Start of Block

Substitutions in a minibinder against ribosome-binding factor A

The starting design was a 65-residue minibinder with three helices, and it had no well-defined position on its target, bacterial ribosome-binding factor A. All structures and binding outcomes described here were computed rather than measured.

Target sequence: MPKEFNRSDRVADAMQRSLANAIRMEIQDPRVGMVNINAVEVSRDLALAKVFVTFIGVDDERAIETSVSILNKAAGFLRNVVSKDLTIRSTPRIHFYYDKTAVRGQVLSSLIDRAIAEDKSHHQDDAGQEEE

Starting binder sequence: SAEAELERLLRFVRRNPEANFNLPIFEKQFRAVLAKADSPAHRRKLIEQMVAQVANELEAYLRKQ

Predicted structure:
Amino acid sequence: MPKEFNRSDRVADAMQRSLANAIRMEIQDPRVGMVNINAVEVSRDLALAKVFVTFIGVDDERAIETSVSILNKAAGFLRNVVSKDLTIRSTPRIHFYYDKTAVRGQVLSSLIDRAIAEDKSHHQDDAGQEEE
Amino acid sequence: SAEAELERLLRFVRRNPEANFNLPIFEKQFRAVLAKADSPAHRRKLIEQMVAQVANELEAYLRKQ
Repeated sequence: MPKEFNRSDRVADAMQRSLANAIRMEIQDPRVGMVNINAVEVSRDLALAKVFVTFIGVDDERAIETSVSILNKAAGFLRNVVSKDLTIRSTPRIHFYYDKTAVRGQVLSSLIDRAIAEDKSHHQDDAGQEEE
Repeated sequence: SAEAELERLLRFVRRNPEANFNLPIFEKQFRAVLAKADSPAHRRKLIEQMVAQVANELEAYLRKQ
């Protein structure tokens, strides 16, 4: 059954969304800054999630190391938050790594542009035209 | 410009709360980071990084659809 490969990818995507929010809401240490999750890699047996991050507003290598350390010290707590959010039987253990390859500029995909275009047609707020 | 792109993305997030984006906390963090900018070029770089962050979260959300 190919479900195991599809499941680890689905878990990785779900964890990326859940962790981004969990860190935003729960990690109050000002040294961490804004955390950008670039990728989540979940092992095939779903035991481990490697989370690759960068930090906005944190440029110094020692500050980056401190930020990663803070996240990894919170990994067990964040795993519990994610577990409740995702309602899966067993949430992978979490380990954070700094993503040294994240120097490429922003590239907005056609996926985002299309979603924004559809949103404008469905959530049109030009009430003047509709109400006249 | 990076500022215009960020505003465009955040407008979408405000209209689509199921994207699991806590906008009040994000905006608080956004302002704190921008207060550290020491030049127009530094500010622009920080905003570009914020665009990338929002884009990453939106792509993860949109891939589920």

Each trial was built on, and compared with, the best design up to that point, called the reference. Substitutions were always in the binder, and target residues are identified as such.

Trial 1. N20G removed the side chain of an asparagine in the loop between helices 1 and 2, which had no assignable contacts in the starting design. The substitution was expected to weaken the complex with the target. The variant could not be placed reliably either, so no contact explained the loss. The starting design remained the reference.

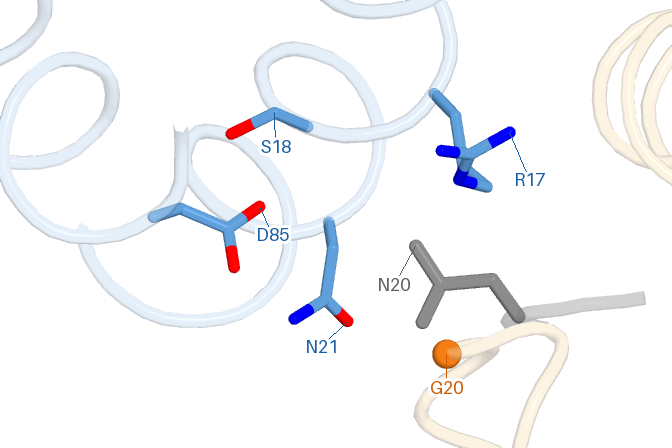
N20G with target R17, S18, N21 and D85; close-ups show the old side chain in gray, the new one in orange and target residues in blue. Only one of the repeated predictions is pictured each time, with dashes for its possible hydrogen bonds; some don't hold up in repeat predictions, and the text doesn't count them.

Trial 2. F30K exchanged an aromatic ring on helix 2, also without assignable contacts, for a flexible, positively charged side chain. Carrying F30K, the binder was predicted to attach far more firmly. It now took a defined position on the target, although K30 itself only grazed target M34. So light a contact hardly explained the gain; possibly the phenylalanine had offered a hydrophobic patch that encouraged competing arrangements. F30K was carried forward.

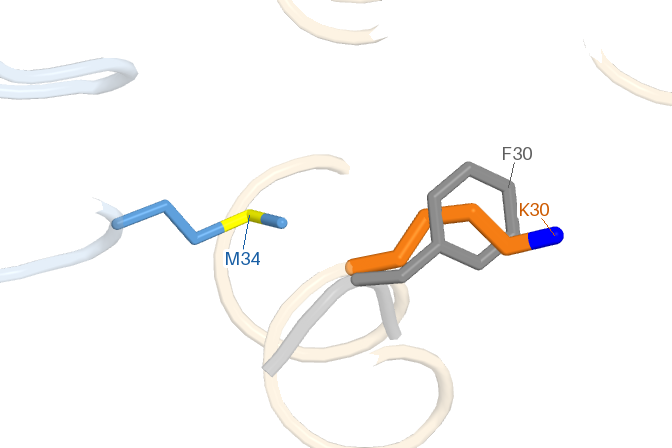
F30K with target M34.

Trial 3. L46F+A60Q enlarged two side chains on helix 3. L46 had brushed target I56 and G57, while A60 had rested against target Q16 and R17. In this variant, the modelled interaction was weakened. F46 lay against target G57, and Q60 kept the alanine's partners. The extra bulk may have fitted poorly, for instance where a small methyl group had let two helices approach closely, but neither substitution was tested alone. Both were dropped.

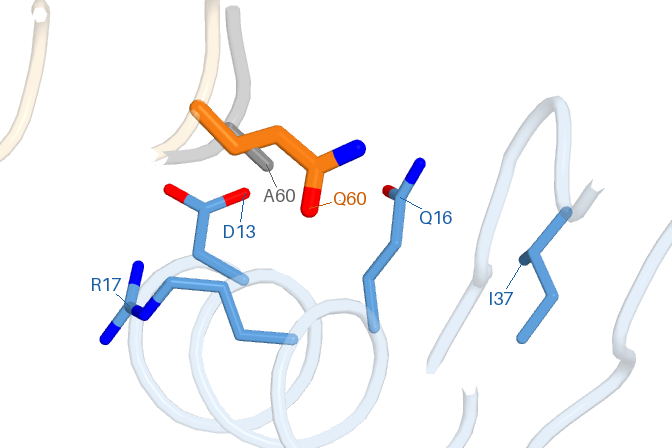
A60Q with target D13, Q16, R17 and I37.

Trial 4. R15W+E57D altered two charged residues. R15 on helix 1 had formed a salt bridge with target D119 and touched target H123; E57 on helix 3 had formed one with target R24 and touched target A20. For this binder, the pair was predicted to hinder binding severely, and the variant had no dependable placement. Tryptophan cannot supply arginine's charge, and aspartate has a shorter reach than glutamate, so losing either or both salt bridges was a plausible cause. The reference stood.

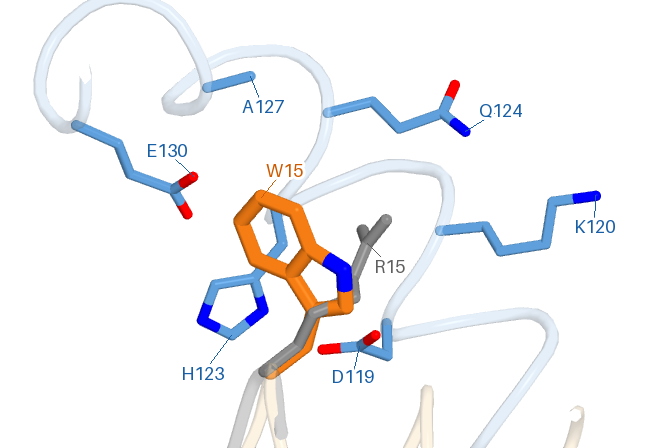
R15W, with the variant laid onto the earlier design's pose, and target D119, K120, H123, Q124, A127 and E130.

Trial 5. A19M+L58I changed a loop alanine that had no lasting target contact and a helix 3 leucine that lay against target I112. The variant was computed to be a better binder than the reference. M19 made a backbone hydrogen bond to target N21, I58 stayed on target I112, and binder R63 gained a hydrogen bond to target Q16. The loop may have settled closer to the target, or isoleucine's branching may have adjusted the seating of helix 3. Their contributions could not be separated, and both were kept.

End of Block

Exercise
Retype only the lines above from the one with "Each trial was" through the one with "Trial 3. L46F+A60Q", exactly and with both ends. Images stay out.

Answer to the exercise
Each trial was built on, and compared with, the best design up to that point, called the reference. Substitutions were always in the binder, and target residues are identified as such.

Trial 1. N20G removed the side chain of an asparagine in the loop between helices 1 and 2, which had no assignable contacts in the starting design. The substitution was expected to weaken the complex with the target. The variant could not be placed reliably either, so no contact explained the loss. The starting design remained the reference.

N20G with target R17, S18, N21 and D85; close-ups show the old side chain in gray, the new one in orange and target residues in blue. Only one of the repeated predictions is pictured each time, with dashes for its possible hydrogen bonds; some don't hold up in repeat predictions, and the text doesn't count them.

Trial 2. F30K exchanged an aromatic ring on helix 2, also without assignable contacts, for a flexible, positively charged side chain. Carrying F30K, the binder was predicted to attach far more firmly. It now took a defined position on the target, although K30 itself only grazed target M34. So light a contact hardly explained the gain; possibly the phenylalanine had offered a hydrophobic patch that encouraged competing arrangements. F30K was carried forward.

F30K with target M34.

Trial 3. L46F+A60Q enlarged two side chains on helix 3. L46 had brushed target I56 and G57, while A60 had rested against target Q16 and R17. In this variant, the modelled interaction was weakened. F46 lay against target G57, and Q60 kept the alanine's partners. The extra bulk may have fitted poorly, for instance where a small methyl group had let two helices approach closely, but neither substitution was tested alone. Both were dropped.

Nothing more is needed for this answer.